Our hero is Gilles (Clément Métayer), a high school student with the thickest mop of unkempt hair ever witnessed outside One Direction. (Someone once reported they had witnessed an instance of a thicker mop of hair outside One Direction, but as there was no photographic evidence, it could not be verified.) Gilles, a talented drawer and painter, is immersed in radical politics, and the film opens as he faces down baton-wielding riot cops at some thwarted demonstration. From here on in, the story is — how shall I put this? — rather lax, as loose-limbed and floaty as the girls themselves, and their dresses. Stuff happens. Gilles distributes leaflets. Gilles discovers a book criticising Chairman Mao’s revolution, but is told by comrades it was written by the CIA. Gilles is dumped by one girlfriend then taken up by another. Gilles graffities his school with slogans. Gilles, and his fellow militants, throw a Molotov cocktail at a school security guard and then, in an attempt to put the event behind them, and evade suspicion, escape to Italy for a summer of amorous encounters and agitprop cinema.
So it’s not, I can now see, uneventful, but it does feel as if it is, as Assayas’s style is so free-flowing and the takes are so meanderingly long. This does give it a ring of emotional truth, and makes it feel attuned to the convictions that seize young people (until they know better) but it is also frustrating. At times, I wanted to hold it against a wall, put my hands around its neck, and tell it to get the hell on with it. Things to do. People to see. I never particularly wanted to become bourgeois myself but, now I am, it’s pretty much non-stop.
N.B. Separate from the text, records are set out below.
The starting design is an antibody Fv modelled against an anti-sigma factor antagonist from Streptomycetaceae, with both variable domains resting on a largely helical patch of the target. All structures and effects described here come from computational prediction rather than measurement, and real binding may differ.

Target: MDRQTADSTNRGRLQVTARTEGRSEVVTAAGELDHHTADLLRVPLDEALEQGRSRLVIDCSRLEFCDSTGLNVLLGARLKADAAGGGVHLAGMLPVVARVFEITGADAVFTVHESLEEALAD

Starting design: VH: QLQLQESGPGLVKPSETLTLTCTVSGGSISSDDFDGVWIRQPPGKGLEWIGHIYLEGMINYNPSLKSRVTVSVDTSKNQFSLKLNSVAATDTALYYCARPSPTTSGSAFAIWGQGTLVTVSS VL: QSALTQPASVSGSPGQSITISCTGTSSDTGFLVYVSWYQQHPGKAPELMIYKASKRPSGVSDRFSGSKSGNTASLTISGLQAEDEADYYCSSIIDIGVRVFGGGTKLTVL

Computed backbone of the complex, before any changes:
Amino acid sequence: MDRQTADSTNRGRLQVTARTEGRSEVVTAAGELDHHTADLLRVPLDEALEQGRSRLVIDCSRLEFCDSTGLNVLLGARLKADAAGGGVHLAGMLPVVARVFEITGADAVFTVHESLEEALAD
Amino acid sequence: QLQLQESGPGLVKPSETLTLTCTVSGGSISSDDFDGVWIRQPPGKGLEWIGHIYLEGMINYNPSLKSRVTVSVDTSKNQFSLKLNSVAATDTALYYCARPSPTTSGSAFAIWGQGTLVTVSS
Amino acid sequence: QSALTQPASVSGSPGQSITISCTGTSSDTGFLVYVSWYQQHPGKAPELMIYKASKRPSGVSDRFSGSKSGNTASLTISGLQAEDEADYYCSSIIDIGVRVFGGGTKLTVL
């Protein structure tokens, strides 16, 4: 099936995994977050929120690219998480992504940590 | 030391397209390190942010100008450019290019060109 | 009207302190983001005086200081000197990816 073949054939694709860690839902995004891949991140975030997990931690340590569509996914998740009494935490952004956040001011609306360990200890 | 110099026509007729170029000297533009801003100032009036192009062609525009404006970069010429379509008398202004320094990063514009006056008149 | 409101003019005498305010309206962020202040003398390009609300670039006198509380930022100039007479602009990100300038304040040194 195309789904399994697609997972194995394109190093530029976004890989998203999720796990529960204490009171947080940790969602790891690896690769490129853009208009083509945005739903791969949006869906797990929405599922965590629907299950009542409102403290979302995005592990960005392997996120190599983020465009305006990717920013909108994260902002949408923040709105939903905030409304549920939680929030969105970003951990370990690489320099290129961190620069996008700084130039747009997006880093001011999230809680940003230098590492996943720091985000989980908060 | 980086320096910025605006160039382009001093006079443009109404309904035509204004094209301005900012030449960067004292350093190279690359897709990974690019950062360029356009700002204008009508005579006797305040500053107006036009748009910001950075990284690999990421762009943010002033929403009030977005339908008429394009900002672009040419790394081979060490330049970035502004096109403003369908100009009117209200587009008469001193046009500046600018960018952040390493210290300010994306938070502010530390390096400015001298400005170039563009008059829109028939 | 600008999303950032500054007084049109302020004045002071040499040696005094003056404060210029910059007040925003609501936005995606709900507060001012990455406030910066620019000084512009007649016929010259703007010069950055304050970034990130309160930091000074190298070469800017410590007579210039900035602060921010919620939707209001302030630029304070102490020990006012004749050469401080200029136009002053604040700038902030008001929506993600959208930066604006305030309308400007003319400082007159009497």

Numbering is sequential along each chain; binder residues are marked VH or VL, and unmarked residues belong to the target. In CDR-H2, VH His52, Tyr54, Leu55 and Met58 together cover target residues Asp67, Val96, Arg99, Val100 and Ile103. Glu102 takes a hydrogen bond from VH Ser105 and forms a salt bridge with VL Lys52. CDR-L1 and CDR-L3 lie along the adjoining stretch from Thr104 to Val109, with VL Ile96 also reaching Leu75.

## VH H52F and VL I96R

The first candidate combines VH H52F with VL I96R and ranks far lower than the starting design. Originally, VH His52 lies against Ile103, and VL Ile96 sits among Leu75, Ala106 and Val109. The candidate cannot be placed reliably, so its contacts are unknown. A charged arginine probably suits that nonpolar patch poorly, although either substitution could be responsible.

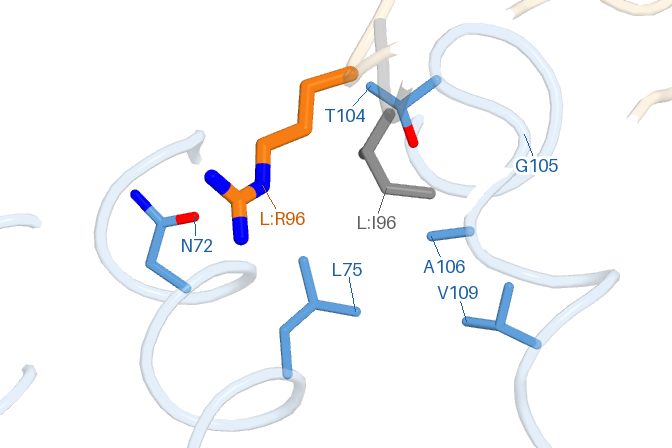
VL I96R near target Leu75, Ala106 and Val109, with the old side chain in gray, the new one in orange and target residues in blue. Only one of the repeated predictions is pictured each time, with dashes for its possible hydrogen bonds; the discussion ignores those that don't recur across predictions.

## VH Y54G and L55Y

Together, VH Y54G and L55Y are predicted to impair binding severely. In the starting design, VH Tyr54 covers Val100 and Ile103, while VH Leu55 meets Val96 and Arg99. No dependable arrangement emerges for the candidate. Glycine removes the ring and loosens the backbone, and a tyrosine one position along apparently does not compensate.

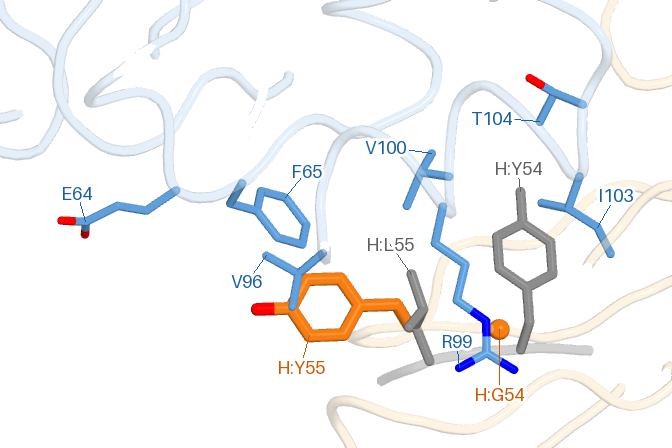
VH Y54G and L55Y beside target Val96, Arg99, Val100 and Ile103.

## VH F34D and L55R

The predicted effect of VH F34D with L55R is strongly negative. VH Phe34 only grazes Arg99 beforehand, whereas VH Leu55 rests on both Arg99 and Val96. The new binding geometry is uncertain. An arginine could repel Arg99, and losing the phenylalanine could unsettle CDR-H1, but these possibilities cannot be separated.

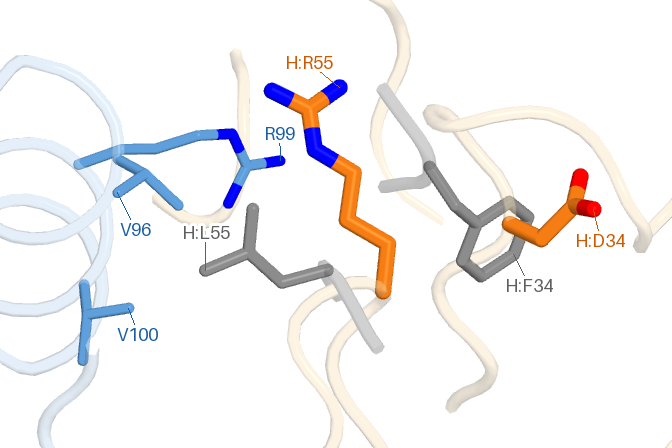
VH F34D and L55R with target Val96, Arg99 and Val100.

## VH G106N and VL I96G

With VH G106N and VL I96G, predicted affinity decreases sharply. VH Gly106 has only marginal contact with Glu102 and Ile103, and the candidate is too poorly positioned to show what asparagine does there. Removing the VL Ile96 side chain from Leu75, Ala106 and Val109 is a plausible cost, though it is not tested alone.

So it drifts, driftingly, which may be the point. Who doesn’t drift through life? Did you ever have a plan? But to be drifty, you must also be vague, and I wanted to throttle this film for its vagueness too. Why did they burn that car? What does Gilles’ father do exactly? Where is his mother? Did Laure die in that fire? It is occasionally humorous, which helps. During the Italian trip, after the screening of a documentary about Laos, one of the audience asks: ‘Shouldn’t revolutionary cinema use revolutionary syntax?’ — which sends everyone into a spin. One of his girlfriends leaves him for one of the right-on film-makers, for whom she is later seen doing his shopping, cooking and cleaning. But this is a laugh-with scenario, rather than a laugh-at scenario, as the tone is always so affectionately tender. And, in the end, when Gilles appears to lose his fervour for the fight, and ends up working on a film about Nazis and dinosaurs — now, that’s a film I would like to see! — there is no criticism. It depends: are you in the mood for a drifty couple of hours or not? One for you.